Cooperation and continuing education are vital for all beekeepers. Nina and Juli are part of a small bee club that they call the Buzz Buddies, about eight Island beekeepers who help one another and learn together. They’ll get together to open up hives and see what’s happening in there, whether the brood cells are going to be drones or workers, if the hive looks healthy, and if it needs to be treated for mites. “A lot of information is passed back and forth, and it’s been great,” Juli says. They sometimes get together for honey tastings, and to physically help each other — a hive box that’s full of honey can weigh 40 to 50 pounds, so there’s some heavy lifting involved. 

Nina Gordon checking her hive. —Tina Miller

Ben Cabot joined a Plymouth-based beekeeping group, which he finds a great resource for knowledge and advice. When Garrison was a newer beekeeper, he had Kim Skyrm, the state apiary program coordinator, come to inspect his hives and make sure that he was on the right path, which he found very helpful. Recently he has helped to set up classes and hive inspections for Island beekeepers by the Massachusetts Department of Agriculture, through the M.V. Agricultural Society. 

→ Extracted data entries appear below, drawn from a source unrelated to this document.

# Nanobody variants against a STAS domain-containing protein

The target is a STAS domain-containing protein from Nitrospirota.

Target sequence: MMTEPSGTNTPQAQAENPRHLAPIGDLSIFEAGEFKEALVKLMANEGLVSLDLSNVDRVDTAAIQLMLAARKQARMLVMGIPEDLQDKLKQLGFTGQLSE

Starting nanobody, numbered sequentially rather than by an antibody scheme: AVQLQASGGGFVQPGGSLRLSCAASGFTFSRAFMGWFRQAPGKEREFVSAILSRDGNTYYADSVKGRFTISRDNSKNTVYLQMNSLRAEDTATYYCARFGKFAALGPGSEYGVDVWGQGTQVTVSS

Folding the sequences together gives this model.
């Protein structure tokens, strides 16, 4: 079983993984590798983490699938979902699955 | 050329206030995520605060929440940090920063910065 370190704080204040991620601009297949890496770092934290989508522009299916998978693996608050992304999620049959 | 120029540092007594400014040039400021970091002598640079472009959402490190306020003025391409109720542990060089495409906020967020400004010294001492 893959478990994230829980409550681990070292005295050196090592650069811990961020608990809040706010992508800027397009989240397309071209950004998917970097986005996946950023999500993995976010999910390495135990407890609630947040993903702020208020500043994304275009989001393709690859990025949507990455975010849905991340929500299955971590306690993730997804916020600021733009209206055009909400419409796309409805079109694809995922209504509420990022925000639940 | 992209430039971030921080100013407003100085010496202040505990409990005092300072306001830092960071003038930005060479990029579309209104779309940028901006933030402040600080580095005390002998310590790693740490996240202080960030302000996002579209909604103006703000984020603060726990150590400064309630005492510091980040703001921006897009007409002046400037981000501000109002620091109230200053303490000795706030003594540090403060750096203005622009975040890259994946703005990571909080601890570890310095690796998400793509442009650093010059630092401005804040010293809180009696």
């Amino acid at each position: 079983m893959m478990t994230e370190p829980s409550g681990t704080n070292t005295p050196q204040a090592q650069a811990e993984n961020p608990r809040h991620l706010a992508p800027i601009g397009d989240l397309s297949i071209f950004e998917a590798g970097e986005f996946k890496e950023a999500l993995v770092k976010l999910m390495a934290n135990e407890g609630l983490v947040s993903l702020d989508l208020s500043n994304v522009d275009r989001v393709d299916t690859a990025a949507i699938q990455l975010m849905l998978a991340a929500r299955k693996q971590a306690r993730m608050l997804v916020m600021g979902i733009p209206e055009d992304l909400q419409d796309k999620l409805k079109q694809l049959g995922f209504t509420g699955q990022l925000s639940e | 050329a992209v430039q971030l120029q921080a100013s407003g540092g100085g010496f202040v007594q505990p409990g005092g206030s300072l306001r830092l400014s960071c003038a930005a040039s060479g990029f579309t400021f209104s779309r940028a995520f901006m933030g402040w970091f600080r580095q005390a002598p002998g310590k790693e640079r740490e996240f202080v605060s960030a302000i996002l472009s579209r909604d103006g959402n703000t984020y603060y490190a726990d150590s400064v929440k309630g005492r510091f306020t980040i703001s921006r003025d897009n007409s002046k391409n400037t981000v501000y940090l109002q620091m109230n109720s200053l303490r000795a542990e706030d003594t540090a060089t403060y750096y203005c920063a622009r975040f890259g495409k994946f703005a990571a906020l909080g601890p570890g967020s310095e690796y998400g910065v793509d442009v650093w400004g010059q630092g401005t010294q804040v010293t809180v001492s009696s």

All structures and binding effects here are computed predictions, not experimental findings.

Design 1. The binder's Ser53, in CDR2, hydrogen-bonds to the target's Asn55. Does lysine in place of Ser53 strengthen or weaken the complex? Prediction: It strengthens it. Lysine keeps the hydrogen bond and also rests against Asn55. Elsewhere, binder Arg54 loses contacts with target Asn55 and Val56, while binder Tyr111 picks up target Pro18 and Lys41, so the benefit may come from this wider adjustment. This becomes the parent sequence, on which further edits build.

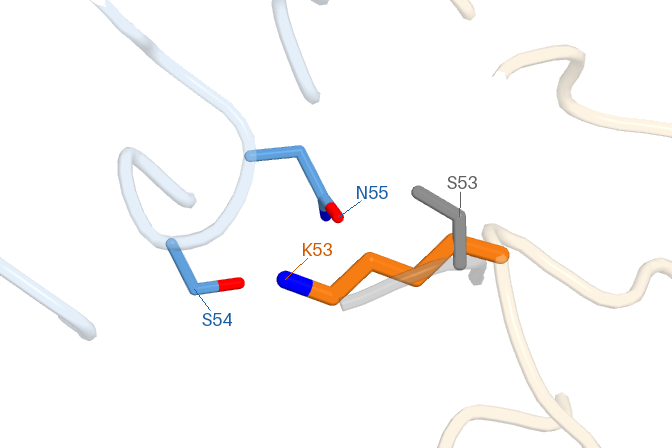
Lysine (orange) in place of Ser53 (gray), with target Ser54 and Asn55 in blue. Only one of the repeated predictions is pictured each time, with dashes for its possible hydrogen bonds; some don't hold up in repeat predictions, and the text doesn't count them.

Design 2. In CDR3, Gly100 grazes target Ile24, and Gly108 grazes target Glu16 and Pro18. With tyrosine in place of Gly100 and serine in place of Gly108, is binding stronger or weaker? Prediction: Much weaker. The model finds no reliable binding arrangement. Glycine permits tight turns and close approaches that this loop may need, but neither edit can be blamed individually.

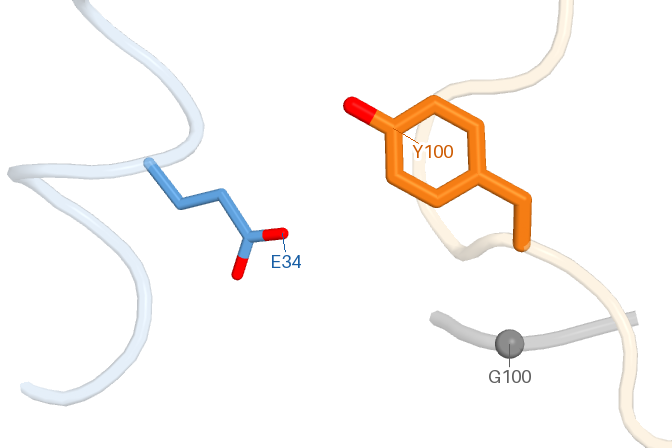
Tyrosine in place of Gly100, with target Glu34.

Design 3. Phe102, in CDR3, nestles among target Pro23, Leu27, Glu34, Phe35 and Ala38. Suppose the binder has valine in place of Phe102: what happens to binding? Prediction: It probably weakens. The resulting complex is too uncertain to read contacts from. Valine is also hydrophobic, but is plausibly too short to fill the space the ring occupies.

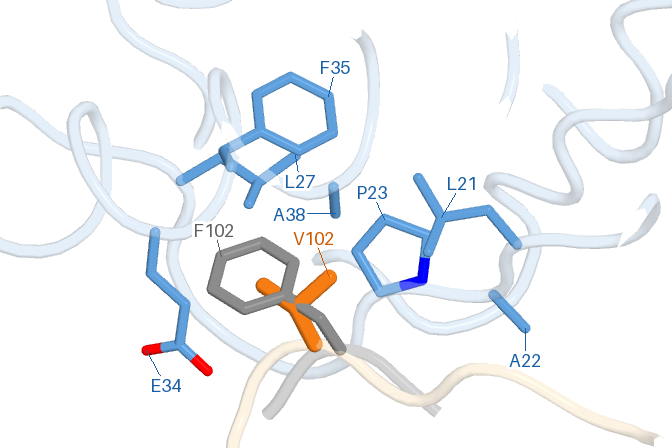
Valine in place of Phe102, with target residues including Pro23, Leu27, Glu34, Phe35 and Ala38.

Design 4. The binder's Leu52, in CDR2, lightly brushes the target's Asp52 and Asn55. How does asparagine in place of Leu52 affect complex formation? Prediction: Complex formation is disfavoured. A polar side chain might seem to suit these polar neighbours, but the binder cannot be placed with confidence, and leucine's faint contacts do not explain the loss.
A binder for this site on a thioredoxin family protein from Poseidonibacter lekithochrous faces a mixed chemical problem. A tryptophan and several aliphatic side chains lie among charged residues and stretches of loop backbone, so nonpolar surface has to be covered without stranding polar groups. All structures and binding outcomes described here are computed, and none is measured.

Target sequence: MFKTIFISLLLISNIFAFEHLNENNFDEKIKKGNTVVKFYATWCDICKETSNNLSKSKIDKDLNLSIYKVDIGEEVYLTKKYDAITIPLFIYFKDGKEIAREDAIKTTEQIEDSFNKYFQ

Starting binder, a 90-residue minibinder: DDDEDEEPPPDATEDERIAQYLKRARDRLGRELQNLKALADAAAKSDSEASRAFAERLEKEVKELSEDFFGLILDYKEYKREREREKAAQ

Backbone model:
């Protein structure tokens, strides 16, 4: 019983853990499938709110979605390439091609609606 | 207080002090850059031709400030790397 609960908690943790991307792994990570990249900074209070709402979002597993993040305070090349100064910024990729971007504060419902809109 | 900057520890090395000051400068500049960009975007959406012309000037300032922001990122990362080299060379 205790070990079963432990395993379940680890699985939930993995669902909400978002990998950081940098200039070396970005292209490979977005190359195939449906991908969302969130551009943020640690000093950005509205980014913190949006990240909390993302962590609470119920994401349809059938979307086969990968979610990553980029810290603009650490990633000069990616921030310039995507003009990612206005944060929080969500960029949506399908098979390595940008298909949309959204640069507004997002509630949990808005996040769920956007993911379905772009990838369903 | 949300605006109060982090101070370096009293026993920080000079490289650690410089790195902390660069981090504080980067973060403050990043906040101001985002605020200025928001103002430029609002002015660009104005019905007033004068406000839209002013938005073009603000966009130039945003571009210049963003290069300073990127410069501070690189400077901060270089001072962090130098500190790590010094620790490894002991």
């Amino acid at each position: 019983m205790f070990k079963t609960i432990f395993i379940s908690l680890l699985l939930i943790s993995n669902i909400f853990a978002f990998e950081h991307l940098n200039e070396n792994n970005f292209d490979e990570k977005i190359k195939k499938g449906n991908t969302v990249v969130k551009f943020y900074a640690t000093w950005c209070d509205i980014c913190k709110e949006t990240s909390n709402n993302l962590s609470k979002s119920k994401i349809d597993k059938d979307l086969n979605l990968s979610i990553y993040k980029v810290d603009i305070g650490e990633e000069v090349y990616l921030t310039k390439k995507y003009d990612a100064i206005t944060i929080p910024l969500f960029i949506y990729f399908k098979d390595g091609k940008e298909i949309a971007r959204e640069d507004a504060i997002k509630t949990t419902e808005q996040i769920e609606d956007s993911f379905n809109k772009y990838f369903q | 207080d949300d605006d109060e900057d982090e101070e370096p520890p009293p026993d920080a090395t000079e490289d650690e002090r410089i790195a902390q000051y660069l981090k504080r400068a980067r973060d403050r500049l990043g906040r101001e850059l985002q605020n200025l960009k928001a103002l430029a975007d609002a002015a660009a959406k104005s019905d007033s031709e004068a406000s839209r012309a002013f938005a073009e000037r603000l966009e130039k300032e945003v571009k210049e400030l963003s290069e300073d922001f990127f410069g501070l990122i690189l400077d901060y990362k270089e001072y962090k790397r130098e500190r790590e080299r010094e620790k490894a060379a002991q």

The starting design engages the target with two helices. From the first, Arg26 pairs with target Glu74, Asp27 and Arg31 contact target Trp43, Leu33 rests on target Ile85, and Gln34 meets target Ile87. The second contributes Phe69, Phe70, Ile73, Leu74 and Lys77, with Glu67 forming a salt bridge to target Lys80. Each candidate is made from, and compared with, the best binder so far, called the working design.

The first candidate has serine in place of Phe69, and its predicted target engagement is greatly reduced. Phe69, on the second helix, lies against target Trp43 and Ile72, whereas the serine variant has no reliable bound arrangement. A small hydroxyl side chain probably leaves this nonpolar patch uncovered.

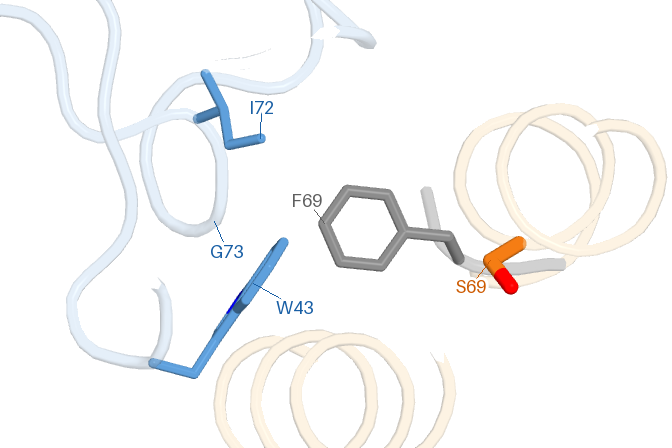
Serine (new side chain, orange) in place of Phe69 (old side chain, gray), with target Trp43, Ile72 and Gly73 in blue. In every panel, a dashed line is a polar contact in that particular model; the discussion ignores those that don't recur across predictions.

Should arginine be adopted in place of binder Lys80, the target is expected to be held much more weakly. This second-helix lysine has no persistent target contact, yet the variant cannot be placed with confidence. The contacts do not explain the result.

Every beekeeper I spoke with stressed the importance of responsible beekeeping. “They need help,” Juli says. “If someone has an untended hive, that will spread disease.” Tim is even more adamant about responsible beekeeping: “People who don’t take care of their hives encourage the Varroa mite, which is a huge vector of disease, and spread the mite and its viruses to other bees,” he says. Nina likens the Varroa mite to ticks — not great in themselves, but most dangerous for the diseases they carry. An overpopulation of honeybees can threaten local pollinators, which can be a concern in highly populated areas.

Beekeeping isn’t for everyone — it takes work, there’s the risk of occasional stings, and some hives don’t make it through a winter, struggle to find food during a dry summer, or fall prey to mites or other pests. Then again, there’s the cheerful buzz of bees in the yard, and honey, lighter-colored in the spring, darker in the fall, taking on the flavors of the plant world, from light clover to rich chestnut, a spectrum of tastes that reflects the landscape all around.